旅行   2024-10-16 07:18   山东  
李白 上阳台帖 纸本 28.5cm×38.1cm 故宫博物院藏



一、《上阳台帖》的基本情况、流传经过


《上阳台帖》,纸本,纵28.5厘米,横38.1厘米。草书5行,“山高水长,物象千万,非有老笔,清壮可穷。十八日,上阳台书,太白。”共25字。引首有清高宗弘历书“青莲逸翰”四字,正文右上宋徽宗赵佶瘦金书题签:“唐李太白上阳台”一行。后纸有宋徽宗赵佶,元张晏、杜本、欧阳玄、王余庆、危素、驺鲁,清高宗弘历题跋和观款。卷前后及隔水上钤有宋赵孟坚“子固”“彜斋”、贾似道“秋壑图书”,元张晏“张晏私印”“燕山张氏”“襄国张氏”,欧阳玄“欧阳玄印”以及明项元汴,清梁清标、安岐、清内府,近代张伯驹等鉴藏印。吴其贞《书画记》、顾复《平生壮观》《墨缘汇观续录》《石渠宝笈·初编》有着录。据以上材料,《上阳台帖》为李白自咏自书的四言绝句。

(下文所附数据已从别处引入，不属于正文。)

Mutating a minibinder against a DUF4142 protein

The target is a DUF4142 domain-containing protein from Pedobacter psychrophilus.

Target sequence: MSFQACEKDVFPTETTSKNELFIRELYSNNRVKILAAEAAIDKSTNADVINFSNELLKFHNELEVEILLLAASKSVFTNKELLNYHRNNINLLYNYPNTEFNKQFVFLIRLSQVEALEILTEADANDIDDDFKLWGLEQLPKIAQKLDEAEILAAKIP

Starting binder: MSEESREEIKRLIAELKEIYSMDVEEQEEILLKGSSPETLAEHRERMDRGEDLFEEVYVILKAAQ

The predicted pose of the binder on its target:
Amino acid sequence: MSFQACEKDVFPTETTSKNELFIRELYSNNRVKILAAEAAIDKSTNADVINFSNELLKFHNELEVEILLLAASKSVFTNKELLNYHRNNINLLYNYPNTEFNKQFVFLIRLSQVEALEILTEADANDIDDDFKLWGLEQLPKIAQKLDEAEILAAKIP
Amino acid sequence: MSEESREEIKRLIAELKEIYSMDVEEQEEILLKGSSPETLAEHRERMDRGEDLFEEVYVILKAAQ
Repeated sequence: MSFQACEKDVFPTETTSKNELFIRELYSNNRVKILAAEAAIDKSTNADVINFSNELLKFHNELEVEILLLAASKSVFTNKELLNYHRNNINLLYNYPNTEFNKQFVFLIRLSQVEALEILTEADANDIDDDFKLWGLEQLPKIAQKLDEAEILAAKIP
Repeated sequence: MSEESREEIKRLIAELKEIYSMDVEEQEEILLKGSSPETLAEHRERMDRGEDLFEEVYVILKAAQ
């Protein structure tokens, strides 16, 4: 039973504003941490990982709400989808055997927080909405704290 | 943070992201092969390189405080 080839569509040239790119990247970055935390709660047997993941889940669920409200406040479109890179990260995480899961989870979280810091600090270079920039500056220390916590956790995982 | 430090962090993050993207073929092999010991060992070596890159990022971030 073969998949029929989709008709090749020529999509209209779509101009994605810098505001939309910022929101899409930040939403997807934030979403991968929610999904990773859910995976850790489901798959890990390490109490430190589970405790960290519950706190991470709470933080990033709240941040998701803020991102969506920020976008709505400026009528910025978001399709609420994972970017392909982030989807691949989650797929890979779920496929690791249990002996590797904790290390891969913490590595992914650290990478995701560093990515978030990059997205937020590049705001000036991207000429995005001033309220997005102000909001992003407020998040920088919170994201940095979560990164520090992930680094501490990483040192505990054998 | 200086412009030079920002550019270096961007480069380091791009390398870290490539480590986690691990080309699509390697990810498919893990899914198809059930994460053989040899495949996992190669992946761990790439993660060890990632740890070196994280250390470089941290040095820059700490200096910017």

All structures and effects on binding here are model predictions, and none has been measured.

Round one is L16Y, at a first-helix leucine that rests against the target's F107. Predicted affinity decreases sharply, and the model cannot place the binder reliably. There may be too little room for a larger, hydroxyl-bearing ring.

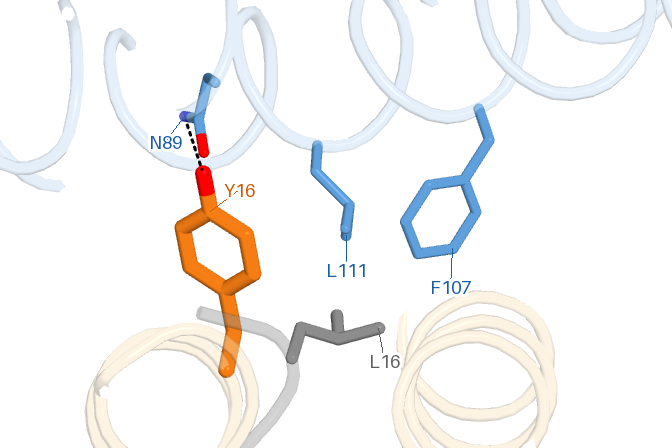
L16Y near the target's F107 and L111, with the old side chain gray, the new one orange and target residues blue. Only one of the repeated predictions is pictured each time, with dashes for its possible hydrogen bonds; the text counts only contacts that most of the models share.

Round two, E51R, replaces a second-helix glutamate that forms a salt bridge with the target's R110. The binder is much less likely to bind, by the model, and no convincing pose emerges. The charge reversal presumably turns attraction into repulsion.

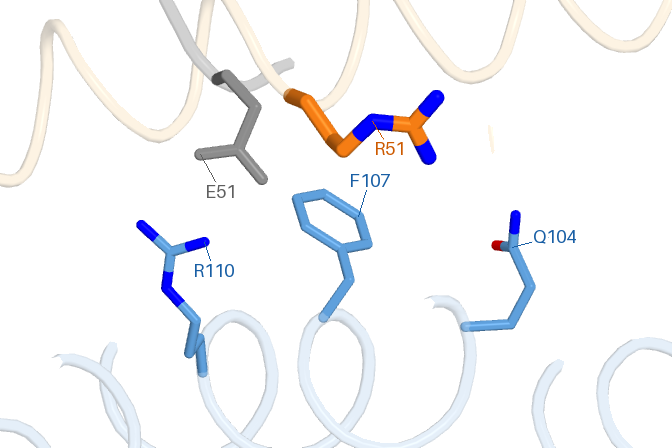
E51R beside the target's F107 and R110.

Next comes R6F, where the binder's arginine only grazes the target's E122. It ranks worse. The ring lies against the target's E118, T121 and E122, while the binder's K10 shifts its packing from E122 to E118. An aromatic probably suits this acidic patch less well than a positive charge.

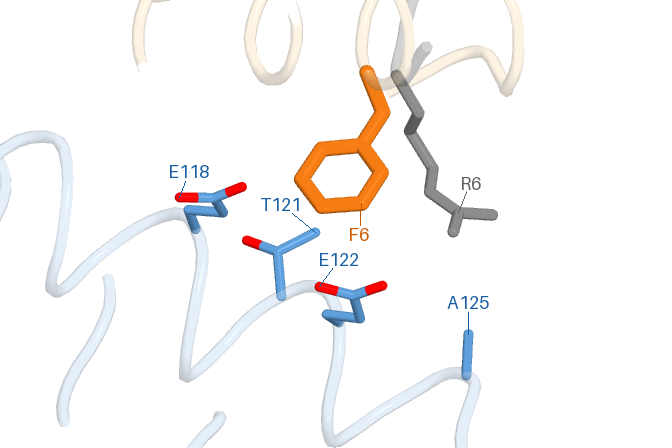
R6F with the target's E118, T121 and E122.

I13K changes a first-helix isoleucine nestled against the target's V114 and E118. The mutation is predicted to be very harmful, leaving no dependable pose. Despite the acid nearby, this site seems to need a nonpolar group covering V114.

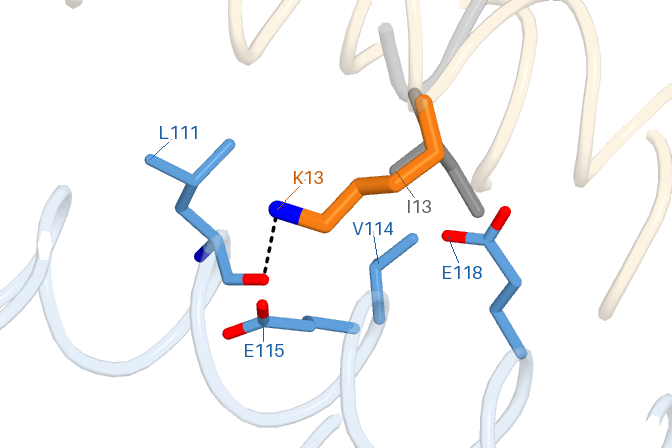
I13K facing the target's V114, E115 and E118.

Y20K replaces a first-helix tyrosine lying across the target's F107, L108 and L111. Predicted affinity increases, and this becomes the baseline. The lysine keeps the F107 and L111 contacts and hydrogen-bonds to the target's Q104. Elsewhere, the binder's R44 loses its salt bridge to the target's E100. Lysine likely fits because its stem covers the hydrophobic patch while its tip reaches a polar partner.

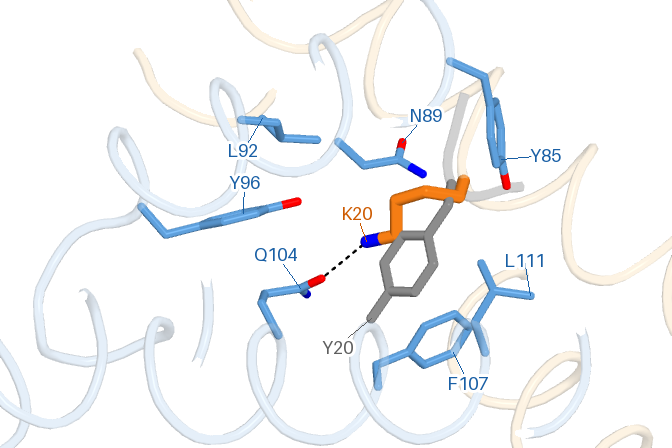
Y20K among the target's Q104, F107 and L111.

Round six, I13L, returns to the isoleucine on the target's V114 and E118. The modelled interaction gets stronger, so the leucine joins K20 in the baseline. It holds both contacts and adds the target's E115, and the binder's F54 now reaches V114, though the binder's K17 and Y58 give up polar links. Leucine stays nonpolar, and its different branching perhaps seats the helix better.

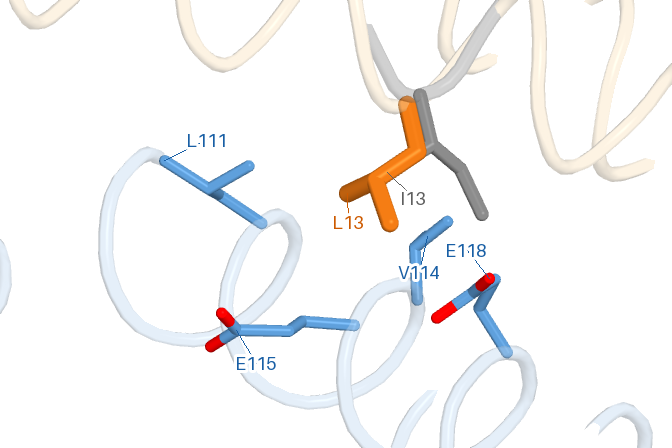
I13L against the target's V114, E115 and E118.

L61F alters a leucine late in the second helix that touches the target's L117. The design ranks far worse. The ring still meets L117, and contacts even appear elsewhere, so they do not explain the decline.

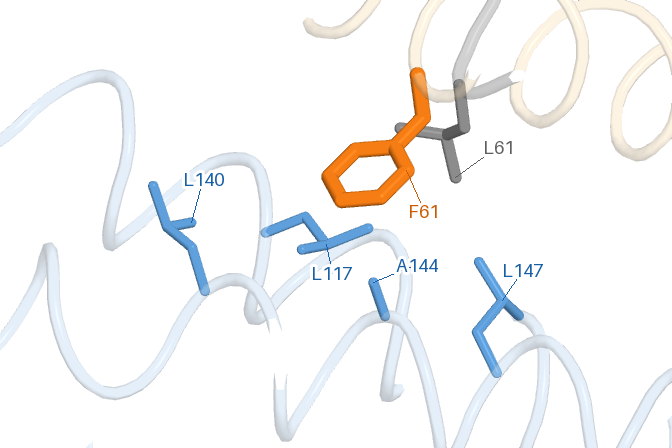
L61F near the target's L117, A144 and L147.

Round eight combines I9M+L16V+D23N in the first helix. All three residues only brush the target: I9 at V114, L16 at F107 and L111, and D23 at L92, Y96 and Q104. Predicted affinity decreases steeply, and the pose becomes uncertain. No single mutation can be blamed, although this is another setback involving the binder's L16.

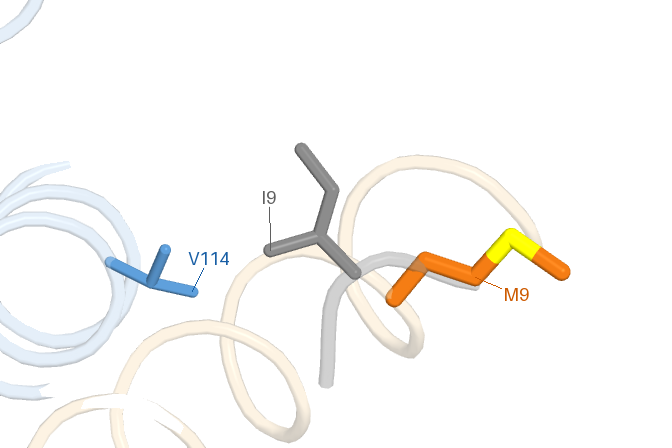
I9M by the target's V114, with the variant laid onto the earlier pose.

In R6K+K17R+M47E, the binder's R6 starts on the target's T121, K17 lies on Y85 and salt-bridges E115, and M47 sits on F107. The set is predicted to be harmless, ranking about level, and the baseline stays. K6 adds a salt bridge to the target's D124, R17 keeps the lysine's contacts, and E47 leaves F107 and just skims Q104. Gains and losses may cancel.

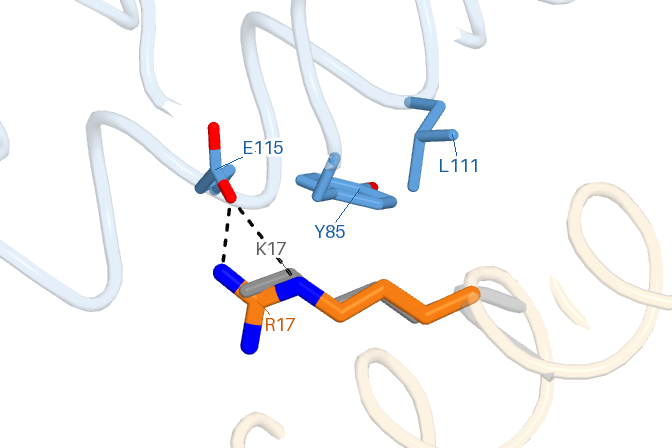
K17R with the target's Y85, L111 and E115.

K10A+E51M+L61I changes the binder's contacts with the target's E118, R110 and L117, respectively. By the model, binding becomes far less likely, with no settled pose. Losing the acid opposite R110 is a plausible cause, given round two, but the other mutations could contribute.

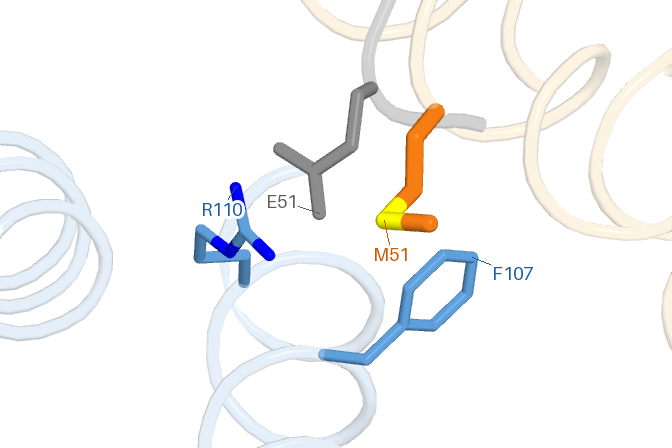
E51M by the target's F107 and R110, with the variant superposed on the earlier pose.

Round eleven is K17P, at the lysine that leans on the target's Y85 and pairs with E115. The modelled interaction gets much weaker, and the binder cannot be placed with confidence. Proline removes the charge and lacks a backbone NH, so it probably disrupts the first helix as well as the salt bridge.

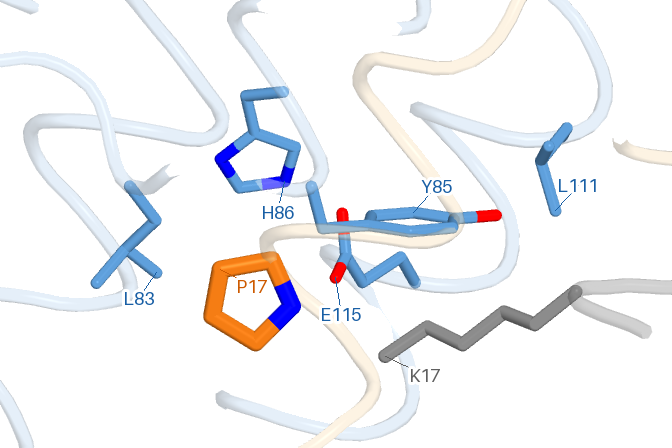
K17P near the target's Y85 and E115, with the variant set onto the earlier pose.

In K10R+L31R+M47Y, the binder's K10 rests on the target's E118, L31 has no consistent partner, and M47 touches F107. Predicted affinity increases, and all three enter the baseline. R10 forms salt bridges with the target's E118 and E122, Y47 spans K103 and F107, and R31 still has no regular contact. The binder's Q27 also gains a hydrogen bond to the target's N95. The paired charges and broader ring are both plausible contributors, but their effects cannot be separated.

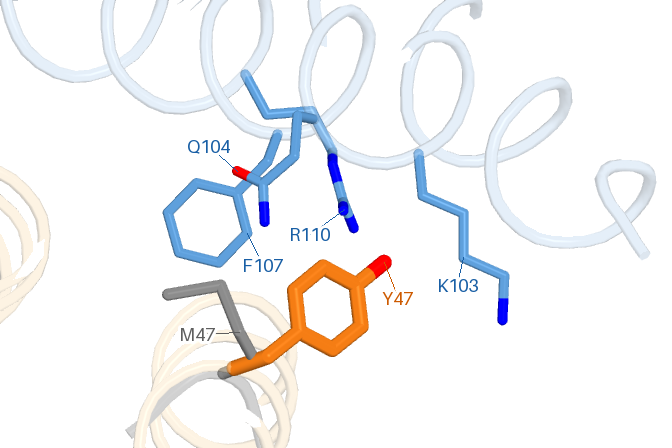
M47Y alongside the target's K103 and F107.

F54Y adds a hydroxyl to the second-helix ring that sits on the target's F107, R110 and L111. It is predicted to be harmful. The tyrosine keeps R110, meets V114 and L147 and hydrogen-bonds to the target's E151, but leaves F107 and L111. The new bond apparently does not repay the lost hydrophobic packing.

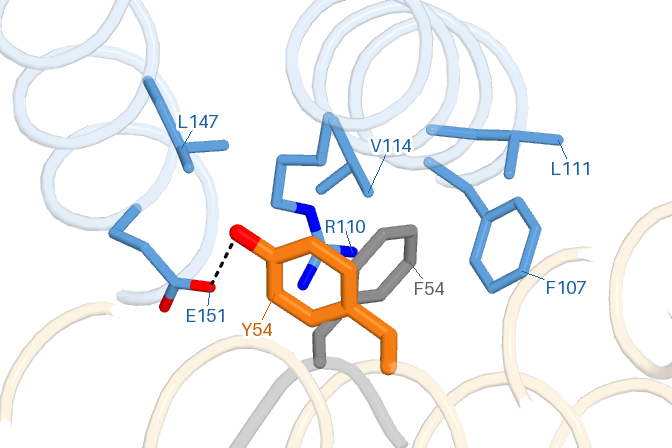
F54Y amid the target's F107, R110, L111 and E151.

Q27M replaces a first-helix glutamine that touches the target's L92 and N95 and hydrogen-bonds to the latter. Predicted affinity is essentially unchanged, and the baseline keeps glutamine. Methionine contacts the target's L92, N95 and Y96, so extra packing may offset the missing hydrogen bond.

李白(701—762),字太白,号青莲居士,盛唐时期著名浪漫主义诗人,有诗文千余篇,被誉为“诗仙”。《上阳台帖》或源起于李白与杜甫、高适同游王屋山阳台宫,并有意拜访在此修行的道教上清派第十二代宗师司马承祯。王屋山位于河南济源、山西晋城、运城之间,是中国九大名山之一,也是道教十大洞天之首,有“天下第一洞天”之称。阳台宫全称“大阳台万寿宫”,又因唐玄宗李隆基胞妹玉真公主修行于此,故有“皇家道观”之称。阳台宫乃司马承祯奉唐玄宗之命所建,规制宏大,坐北朝南,依山而建,逐级升高,被视为“丹凤朝阳”的风水宝地。司马承祯乃道教上清派第十二代宗师,他不仅道术精深,于书画也有极高造诣,声名赫赫,皇家对其推崇备至,礼遇非常。李白年幼时即在父亲指导下苦读诗书,“十岁观百家”“十五观奇书”,并跟随著名隐士东岩子赵蕤(659—742)修炼道术与纵横术。开元十三年(公元725年),李白跟随道士元丹丘出蜀云游天下,不久即在江陵偶遇司马承祯。司马承祯赞许李白“有仙风道骨,可与神游八极之表”,并将他列为自己的“仙宗十友”之一,肯定赞许之情溢于言表,可谓知遇。因此李白一直对司马承祯心怀敬仰。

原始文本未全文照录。